Les scanners DAST génériques (ZAP, Burp Scanner, Nuclei, Acunetix) ne peuvent pas détecter de manière fiable la manipulation de prix car il n'y a pas de payload malveillant à matcher — la requête ressemble à un achat normal, juste avec un nombre différent. La détection nécessite de comprendre ce que devrait être un prix, ce qui implique de corréler la requête avec un catalogue produit et des fourchettes de prix connues. Les outils spécialisés en logique métier (Pynt, Escape BLST, StackHawk BLT lancé en décembre 2025) et la détection de logique métier de BreachVex tentent cette approche via comparaison à une baseline par produit et détection hors plage.

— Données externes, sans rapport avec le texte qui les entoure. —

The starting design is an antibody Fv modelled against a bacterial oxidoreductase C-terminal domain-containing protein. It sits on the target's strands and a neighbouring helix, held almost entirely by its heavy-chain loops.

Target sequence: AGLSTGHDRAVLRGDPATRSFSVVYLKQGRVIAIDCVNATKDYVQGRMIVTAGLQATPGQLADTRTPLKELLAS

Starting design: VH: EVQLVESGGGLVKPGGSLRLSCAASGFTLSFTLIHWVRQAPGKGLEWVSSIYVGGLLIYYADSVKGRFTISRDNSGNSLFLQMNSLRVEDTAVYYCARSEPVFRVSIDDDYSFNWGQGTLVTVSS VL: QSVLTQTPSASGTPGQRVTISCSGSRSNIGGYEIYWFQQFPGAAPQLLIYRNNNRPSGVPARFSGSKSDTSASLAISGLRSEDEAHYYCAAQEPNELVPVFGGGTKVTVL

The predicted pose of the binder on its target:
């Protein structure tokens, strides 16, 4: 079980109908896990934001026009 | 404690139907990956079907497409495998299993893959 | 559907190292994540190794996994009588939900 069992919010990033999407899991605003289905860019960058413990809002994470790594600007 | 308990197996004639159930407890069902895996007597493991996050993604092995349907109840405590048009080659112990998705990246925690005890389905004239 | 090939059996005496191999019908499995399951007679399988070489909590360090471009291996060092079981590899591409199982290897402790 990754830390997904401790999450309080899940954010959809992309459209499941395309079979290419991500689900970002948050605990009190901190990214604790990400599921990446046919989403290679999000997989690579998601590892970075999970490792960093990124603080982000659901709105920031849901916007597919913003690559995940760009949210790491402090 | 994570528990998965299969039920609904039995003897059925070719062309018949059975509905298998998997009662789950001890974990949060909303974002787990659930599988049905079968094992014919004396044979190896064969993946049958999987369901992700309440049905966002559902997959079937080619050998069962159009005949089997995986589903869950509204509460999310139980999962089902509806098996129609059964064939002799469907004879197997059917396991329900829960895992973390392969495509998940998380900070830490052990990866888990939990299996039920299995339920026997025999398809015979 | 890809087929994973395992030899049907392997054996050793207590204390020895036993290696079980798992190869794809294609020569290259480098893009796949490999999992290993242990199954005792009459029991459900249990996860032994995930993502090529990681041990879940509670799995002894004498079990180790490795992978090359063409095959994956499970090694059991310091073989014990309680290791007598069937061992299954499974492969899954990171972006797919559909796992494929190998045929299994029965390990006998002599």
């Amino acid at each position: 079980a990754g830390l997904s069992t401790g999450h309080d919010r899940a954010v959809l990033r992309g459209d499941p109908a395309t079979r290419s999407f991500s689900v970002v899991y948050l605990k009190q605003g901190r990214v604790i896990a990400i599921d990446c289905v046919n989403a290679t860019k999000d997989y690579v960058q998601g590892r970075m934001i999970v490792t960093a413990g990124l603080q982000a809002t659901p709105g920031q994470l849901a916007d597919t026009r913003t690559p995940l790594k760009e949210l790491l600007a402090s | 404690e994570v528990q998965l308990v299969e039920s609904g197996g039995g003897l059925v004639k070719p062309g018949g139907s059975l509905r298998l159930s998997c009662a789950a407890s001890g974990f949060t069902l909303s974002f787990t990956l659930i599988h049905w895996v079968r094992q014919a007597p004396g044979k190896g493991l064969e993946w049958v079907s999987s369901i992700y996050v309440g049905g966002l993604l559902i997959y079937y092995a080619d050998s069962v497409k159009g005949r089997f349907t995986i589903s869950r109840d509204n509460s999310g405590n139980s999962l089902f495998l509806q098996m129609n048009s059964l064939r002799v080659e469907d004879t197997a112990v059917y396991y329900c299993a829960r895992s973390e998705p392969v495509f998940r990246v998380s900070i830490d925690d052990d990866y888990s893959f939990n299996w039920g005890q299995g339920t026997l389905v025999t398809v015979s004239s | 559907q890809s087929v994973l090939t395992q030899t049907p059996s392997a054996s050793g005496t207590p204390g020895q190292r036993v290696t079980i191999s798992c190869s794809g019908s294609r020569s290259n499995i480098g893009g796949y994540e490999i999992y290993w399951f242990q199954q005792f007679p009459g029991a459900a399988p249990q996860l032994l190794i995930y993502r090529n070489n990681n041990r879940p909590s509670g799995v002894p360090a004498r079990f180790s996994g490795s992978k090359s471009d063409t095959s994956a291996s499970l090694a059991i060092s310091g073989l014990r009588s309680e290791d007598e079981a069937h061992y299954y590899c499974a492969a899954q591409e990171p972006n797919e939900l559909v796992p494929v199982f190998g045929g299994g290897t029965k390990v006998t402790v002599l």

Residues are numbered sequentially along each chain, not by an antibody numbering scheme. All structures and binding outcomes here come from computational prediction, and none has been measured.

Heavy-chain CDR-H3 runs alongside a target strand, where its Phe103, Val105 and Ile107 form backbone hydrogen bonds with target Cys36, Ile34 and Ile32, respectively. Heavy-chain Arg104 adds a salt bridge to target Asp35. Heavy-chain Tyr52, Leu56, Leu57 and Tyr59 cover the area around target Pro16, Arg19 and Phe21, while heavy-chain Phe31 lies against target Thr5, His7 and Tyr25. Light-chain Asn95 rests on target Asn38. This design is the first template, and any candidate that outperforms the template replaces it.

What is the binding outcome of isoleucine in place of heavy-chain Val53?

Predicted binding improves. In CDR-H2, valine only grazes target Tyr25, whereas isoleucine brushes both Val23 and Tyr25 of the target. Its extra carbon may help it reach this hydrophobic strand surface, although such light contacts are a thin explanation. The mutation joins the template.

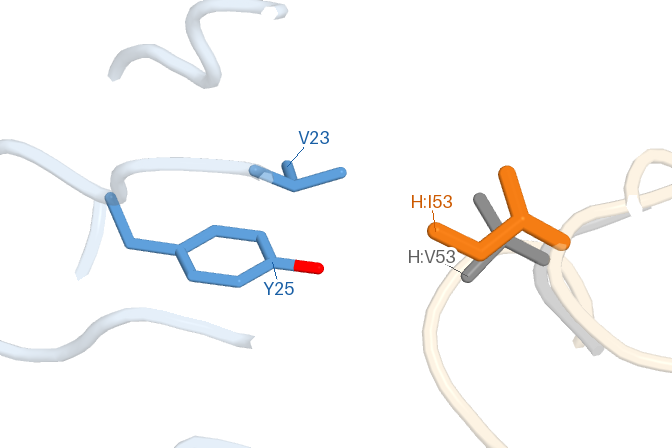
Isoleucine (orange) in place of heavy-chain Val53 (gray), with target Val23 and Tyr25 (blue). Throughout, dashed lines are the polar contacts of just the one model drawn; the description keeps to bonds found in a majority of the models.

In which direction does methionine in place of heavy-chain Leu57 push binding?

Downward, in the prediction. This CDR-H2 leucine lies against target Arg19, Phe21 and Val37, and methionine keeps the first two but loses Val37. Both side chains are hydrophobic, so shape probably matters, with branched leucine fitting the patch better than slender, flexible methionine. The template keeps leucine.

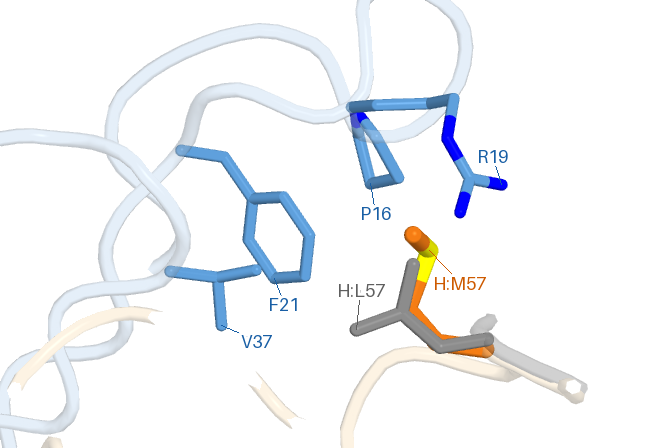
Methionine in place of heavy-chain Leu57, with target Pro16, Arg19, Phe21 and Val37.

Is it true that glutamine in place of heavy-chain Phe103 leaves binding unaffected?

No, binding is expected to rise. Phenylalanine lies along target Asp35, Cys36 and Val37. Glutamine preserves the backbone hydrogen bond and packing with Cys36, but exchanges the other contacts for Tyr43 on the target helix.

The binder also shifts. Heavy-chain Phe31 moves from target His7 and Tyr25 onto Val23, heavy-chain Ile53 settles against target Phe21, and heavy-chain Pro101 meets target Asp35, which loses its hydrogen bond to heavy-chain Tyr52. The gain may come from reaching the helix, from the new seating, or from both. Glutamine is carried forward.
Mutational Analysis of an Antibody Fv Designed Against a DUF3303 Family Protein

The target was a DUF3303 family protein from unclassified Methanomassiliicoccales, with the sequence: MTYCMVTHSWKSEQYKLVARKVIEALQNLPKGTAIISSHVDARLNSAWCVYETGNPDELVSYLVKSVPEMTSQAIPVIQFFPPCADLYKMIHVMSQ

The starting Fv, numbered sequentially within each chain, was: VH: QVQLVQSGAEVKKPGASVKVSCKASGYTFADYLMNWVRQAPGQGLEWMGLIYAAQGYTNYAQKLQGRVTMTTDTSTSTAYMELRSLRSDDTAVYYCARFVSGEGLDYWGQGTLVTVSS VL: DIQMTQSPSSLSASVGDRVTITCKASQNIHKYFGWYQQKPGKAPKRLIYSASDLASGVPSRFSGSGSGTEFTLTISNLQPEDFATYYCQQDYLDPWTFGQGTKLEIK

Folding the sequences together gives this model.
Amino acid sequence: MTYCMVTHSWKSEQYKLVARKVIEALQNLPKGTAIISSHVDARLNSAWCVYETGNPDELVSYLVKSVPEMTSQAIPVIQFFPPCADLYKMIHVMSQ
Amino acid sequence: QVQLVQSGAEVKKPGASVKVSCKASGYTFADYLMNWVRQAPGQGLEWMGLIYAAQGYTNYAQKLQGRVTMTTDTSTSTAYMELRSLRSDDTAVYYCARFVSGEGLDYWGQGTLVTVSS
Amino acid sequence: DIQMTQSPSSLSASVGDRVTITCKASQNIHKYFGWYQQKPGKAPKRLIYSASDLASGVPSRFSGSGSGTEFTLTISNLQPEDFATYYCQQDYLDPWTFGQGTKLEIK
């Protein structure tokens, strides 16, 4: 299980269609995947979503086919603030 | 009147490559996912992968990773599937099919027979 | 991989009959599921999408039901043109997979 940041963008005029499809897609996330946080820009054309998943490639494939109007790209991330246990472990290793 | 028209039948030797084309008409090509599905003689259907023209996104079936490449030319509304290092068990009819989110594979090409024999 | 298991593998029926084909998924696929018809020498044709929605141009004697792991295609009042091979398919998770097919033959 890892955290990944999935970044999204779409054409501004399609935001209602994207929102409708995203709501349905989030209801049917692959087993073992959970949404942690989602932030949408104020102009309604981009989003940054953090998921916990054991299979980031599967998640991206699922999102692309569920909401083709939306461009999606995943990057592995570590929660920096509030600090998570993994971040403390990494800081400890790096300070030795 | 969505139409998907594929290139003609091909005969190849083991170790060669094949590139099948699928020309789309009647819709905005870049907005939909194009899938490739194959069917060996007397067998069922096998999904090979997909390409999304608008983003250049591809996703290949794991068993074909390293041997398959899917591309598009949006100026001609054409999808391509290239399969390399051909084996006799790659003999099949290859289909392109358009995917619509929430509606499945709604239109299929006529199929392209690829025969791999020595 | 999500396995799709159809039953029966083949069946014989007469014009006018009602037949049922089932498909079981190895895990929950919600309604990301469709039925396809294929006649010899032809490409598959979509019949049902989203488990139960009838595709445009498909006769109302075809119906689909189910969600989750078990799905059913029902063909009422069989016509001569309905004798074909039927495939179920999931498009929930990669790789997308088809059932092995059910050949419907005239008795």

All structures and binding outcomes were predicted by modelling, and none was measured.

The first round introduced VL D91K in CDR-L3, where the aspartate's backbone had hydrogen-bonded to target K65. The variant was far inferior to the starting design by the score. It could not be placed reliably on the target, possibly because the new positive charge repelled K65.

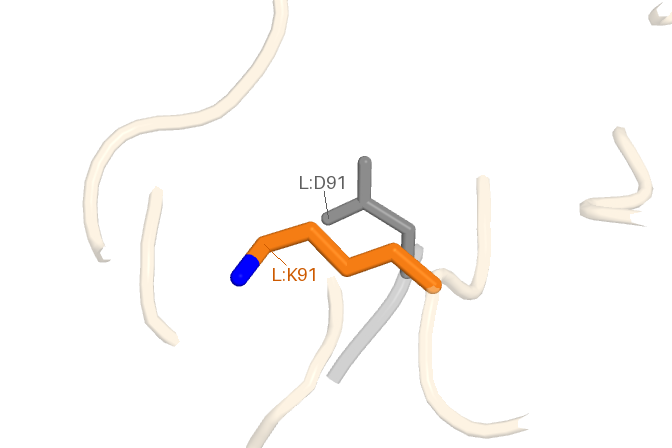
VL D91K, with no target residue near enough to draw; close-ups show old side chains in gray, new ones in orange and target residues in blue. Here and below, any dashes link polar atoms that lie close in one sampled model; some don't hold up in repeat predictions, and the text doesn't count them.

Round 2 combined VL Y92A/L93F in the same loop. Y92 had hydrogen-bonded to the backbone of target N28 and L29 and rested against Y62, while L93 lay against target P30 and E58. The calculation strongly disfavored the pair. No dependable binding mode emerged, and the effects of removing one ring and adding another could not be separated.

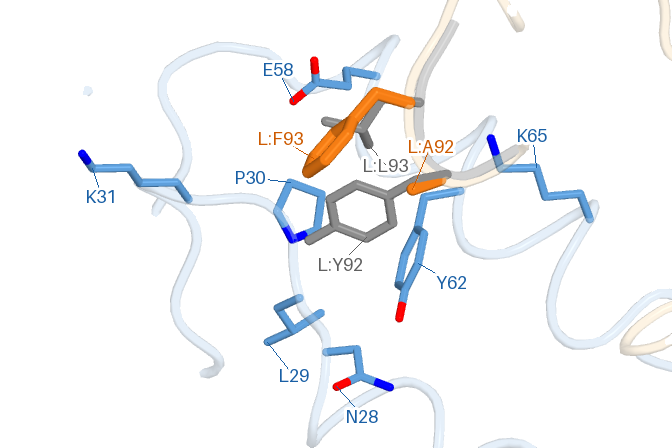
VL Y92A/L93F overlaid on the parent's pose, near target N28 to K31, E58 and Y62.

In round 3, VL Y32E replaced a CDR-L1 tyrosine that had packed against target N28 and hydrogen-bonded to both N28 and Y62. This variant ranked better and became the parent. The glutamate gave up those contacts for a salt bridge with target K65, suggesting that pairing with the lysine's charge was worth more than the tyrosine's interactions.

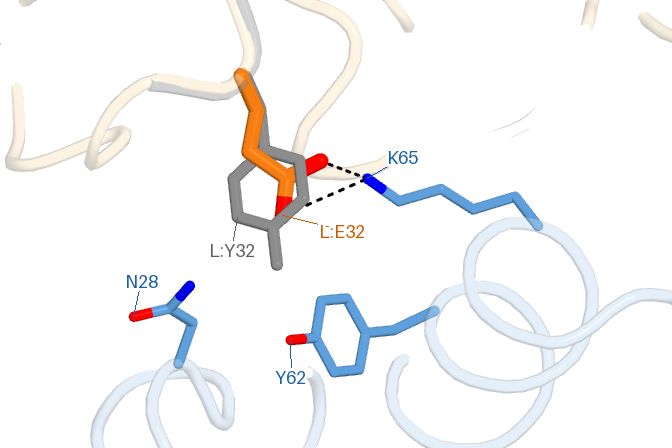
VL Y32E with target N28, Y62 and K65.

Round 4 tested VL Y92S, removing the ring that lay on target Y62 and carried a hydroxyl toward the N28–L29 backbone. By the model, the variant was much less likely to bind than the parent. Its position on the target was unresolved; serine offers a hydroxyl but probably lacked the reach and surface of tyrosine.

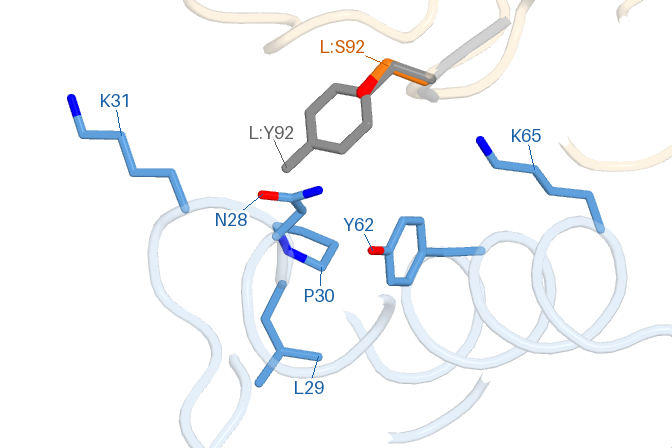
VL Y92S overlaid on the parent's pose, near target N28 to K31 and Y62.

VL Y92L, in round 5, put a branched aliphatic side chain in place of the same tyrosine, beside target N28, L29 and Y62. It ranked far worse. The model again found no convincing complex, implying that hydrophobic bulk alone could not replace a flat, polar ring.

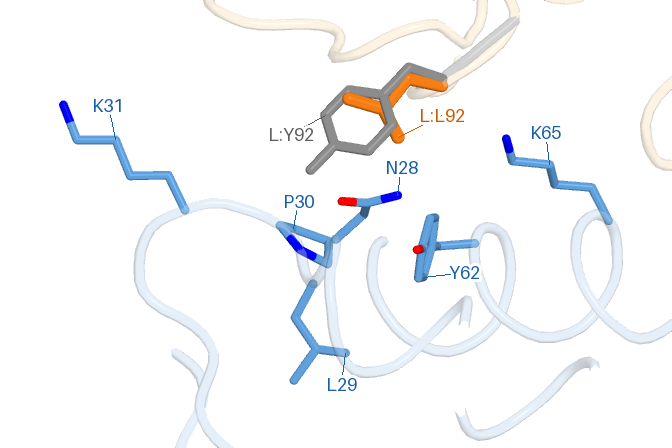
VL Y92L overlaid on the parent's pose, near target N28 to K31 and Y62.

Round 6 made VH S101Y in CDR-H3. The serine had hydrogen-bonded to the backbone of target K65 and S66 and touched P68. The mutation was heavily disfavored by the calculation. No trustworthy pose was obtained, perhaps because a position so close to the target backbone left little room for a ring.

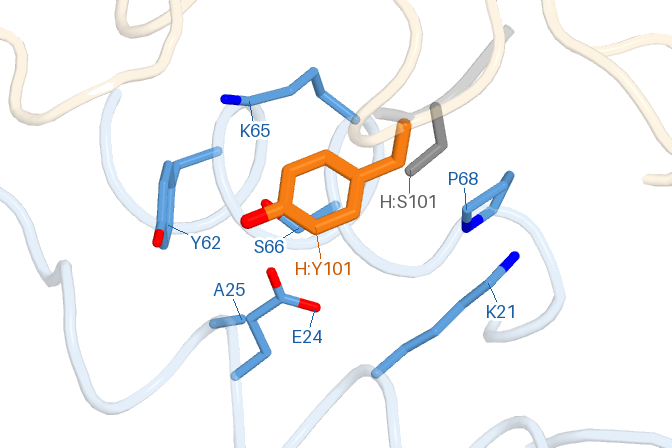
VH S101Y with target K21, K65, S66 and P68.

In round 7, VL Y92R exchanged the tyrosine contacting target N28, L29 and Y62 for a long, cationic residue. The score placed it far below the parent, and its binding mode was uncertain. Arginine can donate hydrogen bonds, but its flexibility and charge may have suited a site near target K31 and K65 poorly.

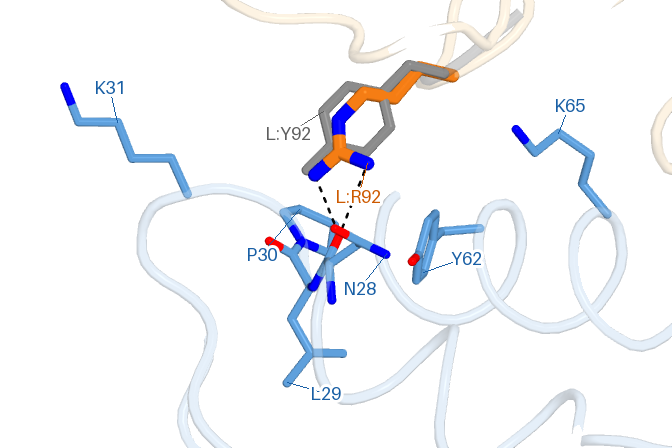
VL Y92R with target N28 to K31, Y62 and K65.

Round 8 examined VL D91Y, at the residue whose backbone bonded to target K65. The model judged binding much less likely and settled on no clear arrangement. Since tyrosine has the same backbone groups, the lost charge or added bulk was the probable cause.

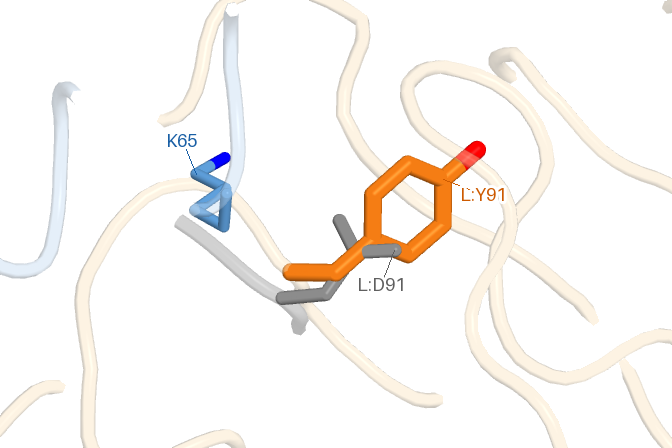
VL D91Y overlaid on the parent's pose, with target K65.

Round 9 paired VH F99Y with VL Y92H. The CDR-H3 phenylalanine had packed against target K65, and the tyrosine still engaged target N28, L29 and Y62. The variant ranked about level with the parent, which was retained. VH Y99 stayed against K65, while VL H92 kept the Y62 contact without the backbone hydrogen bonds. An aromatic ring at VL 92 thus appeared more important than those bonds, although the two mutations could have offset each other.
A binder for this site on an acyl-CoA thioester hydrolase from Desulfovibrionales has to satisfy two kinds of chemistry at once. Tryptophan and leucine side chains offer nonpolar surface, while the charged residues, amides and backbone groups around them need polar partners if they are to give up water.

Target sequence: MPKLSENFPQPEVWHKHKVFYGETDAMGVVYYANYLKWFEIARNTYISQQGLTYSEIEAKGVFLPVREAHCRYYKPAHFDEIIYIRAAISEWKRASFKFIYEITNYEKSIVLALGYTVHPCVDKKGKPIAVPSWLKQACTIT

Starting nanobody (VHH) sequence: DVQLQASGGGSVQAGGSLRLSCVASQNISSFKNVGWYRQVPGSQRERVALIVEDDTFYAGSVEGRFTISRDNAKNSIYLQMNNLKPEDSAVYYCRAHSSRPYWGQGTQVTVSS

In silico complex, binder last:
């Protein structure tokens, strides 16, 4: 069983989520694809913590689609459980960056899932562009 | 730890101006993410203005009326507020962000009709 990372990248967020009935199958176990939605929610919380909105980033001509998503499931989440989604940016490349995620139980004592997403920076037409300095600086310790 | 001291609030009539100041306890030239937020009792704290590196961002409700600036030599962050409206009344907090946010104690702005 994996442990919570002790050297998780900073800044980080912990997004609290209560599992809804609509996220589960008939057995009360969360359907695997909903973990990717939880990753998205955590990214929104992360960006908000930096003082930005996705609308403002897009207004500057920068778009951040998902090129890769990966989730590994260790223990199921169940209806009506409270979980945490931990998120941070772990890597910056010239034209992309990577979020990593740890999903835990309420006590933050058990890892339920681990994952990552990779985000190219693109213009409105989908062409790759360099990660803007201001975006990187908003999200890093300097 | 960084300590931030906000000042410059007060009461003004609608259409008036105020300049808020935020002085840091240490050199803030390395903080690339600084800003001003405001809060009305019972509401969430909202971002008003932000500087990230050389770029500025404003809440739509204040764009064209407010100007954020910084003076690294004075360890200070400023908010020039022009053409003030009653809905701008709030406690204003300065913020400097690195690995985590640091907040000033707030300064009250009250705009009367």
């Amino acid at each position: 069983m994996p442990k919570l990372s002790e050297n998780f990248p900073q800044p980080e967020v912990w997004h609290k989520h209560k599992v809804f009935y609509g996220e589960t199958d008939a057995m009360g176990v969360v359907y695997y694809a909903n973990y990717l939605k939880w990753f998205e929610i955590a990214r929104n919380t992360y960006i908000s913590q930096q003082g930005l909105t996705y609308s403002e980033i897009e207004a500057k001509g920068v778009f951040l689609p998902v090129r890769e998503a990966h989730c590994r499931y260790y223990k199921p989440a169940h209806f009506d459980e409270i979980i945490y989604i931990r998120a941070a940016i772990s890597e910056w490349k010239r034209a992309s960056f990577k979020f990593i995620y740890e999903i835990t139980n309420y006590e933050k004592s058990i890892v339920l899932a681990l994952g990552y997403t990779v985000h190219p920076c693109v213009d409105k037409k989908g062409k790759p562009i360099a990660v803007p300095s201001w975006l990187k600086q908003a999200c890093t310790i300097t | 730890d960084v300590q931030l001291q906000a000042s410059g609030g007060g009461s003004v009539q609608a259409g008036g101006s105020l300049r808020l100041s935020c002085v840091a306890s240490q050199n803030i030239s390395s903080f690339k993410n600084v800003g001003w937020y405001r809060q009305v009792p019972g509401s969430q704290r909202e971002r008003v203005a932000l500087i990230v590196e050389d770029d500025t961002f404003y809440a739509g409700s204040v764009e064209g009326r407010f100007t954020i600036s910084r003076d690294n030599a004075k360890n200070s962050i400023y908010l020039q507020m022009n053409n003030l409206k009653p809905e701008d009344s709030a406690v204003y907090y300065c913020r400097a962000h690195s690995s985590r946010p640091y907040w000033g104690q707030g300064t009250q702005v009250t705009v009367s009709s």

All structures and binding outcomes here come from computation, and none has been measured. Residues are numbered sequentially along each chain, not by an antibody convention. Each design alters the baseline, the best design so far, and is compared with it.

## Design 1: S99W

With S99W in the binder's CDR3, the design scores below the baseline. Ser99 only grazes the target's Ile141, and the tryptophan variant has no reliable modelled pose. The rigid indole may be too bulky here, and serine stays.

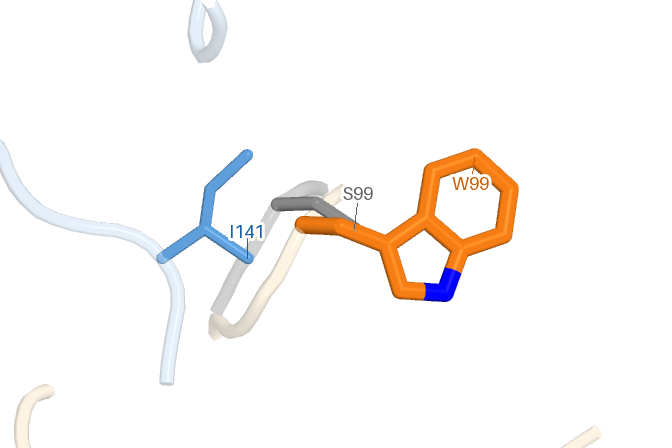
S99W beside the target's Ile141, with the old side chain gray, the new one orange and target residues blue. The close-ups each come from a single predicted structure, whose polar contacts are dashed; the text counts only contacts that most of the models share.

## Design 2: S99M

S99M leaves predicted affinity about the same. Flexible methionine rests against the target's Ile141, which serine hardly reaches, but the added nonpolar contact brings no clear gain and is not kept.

CVE-2025-56426 (Bagisto CMS v2.3.6, CVSS 6.5, Laravel/PHP) est le cas phare 2025 pour la manipulation de prix panier dans une stack e-commerce open-source majeure. Les CVE de manipulation de prix WordPress passent typiquement par les extensions WooCommerce et sont suivis par Patchstack plutôt que NVD. Les cas côté Shopify passent par le programme HackerOne privé avec des bounties entre 25 000 et 150 000 dollars pour un bypass complet du total checkout. CVE-2020-11007 (Shopizer Java Spring) couvre la variante quantité négative — étroitement liée mais techniquement un CWE différent.
La manipulation de prix est un sous-type spécifique de falsification de paramètres appliqué aux champs monétaires. La falsification de paramètres est la classe générale — modifier tout paramètre contrôlé par le client (user_id pour IDOR, role=admin pour escalade de privilèges, price=1 pour des commandes gratuites). La manipulation de prix se concentre sur le sous-ensemble à impact financier où le paramètre modifié détermine directement le coût de la transaction. Le WSTG OWASP couvre les deux sous WSTG-BUSL-05 et WSTG-INPV-04 respectivement. La défense pour la manipulation de prix est la recherche catalogue côté serveur ; la défense pour la falsification générale de paramètres est l'autorisation et la validation côté serveur.